To add to a complicated scenario, Covid-19 inflamed an old sectarian faultline. Evidence from 2016 to 2019 suggests that trouble for Shia pilgrims at the Pakistan border has been a regular feature of their annual pilgrimages to Iran. The history of terrorist incidents in Balochistan requires security screenings that the border checkpoint is ill-equipped to process at speed. Border economies and trading systems are rudimentary on the Pakistan side, and the rough experience of traversing this terrain can sap a traveler’s confidence in the state.

For the minority Shia pilgrims who must navigate this passage, the difficult experiences at the Taftaan Gate have given rise to a somewhat “othered” sentiment. Returning pilgrims complain of being detained for long periods, which sometimes sparks protests, often in a sectarian vernacular. “I once spent three days in the crowd at Taftaan trying to get into Iran,” said a journalist who travels frequently in the border region. “There was a scuffle with the Frontier Constabulary—they used batons, and I even fell in the melee.” These narratives of alienated citizenship indicate a fragile social contract frayed by rankling grievance.

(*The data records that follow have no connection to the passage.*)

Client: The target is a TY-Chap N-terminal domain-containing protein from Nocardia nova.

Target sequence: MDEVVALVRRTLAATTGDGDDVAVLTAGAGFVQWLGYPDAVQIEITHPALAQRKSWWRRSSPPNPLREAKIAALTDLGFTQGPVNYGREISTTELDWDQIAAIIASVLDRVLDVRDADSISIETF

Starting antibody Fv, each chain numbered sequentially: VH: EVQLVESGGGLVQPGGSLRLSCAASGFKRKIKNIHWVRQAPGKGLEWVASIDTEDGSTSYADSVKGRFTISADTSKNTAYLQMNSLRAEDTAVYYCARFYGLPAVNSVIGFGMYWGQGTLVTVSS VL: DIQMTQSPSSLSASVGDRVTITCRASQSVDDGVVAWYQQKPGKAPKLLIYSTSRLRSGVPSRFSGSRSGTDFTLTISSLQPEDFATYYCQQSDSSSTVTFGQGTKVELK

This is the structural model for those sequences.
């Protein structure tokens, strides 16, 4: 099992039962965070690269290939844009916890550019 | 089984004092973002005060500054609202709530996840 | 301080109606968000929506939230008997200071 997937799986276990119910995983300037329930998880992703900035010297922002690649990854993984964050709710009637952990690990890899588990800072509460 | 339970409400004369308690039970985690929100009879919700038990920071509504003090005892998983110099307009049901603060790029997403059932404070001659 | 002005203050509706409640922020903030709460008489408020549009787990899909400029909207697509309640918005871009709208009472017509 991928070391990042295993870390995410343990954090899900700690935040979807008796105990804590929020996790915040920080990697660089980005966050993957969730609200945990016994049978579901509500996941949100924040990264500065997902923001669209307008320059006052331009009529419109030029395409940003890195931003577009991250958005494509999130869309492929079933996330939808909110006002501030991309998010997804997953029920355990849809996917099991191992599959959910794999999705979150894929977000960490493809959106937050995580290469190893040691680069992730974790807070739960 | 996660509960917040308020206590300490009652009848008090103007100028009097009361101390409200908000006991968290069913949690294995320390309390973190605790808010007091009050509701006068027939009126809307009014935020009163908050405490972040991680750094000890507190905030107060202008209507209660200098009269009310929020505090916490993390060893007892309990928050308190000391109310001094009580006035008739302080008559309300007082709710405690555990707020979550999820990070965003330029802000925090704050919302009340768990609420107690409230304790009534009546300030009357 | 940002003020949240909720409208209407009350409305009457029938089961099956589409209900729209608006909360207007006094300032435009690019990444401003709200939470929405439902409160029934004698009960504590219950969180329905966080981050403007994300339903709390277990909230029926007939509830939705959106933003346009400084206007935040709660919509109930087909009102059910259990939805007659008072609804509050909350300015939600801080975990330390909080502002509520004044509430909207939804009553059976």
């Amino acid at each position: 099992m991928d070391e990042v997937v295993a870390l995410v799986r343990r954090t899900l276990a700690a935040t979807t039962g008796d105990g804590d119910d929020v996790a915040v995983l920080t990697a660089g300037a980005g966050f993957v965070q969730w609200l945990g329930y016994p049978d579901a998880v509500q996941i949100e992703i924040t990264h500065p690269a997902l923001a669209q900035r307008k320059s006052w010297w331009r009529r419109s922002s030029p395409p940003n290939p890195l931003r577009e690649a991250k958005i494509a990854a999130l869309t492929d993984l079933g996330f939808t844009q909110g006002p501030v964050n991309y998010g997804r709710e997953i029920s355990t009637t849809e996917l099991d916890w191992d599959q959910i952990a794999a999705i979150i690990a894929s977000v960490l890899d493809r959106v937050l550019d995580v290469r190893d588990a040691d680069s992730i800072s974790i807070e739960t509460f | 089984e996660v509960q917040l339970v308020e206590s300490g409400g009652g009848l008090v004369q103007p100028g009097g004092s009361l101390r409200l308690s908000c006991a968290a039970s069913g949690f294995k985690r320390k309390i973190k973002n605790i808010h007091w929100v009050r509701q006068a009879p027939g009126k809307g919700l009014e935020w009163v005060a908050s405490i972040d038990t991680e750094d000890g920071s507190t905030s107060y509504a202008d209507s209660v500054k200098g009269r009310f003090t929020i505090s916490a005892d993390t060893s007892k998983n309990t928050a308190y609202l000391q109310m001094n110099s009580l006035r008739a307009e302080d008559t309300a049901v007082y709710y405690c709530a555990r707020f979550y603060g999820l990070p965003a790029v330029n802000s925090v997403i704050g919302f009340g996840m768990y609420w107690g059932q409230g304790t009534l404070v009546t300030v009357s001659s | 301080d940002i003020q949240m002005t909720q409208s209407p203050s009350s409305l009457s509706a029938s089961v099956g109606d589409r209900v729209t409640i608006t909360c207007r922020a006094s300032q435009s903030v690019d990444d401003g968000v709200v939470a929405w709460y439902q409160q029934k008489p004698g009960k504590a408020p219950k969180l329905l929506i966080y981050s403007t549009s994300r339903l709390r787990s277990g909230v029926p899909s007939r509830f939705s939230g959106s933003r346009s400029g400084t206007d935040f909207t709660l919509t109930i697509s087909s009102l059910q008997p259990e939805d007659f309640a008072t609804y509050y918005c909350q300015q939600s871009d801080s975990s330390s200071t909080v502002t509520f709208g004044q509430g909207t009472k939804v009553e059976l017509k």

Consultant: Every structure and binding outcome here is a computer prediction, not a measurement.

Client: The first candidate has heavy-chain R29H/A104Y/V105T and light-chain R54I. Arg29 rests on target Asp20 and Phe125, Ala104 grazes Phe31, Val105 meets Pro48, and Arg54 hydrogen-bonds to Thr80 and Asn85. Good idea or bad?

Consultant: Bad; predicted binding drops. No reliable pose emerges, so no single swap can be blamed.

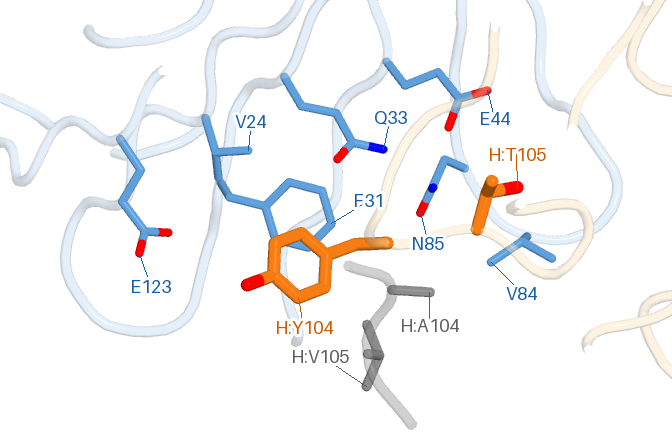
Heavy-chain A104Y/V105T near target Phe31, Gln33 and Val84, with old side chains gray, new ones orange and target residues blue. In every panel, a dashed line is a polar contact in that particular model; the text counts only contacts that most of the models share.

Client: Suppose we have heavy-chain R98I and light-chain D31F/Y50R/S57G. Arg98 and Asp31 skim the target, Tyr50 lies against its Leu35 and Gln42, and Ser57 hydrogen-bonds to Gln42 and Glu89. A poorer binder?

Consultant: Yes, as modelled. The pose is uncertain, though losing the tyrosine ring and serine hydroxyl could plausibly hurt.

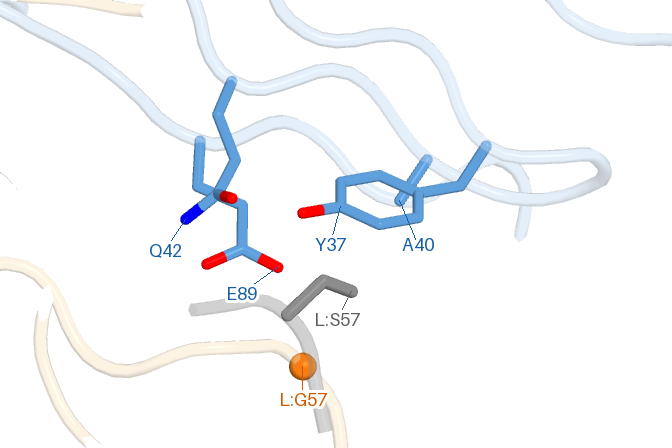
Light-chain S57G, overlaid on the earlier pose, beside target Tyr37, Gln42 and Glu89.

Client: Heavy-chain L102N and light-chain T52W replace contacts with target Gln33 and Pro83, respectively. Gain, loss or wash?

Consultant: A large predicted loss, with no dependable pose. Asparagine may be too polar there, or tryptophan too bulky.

With this baggage, the Taftaan camp crisis also acquired sectarian trappings, as the media began to report that the Zaireen were “responsible for the spread of coronavirus in Pakistan.” When the angry and exhausted pilgrims were finally released from Taftaan, their onward journeys were beset by conflict and incident that led to openly sectarian blame and antagonism on social media. Independent media sources and government officials responded with warnings against a “Shia media trial.” Fortunately, the social media campaigns were effectively countered and did not progress to vigilante attacks, but the brief flare-up is a warning as we continue to see more virulent manifestations of Covid-fueled identity conflict in South Asia.

Conclusion

The coronavirus struck Pakistan at its most vulnerable points, clothing old problems in the new garments of the pandemic. On the one hand, longstanding structural inequalities and resource constraints hampered cooperation between the national government and the provinces. On the other hand, the government’s ineffective quarantine of the travelers reawakened old sectarian identities and resentments. Most important, though, is the outcome: in the underserved periphery of the borderland, the status quo remained unchanged in the hour of greatest need.

Ultimately, Pakistan’s Covid-19 story is one of good intentions, sincere efforts, and some success, but also one where cracks in an already fragile system derailed the best-laid plans. Covid-19 has shown that structural inequality is a problem in any context—one that defines who are the most vulnerable, where are the cracks, and where the crisis will seep through.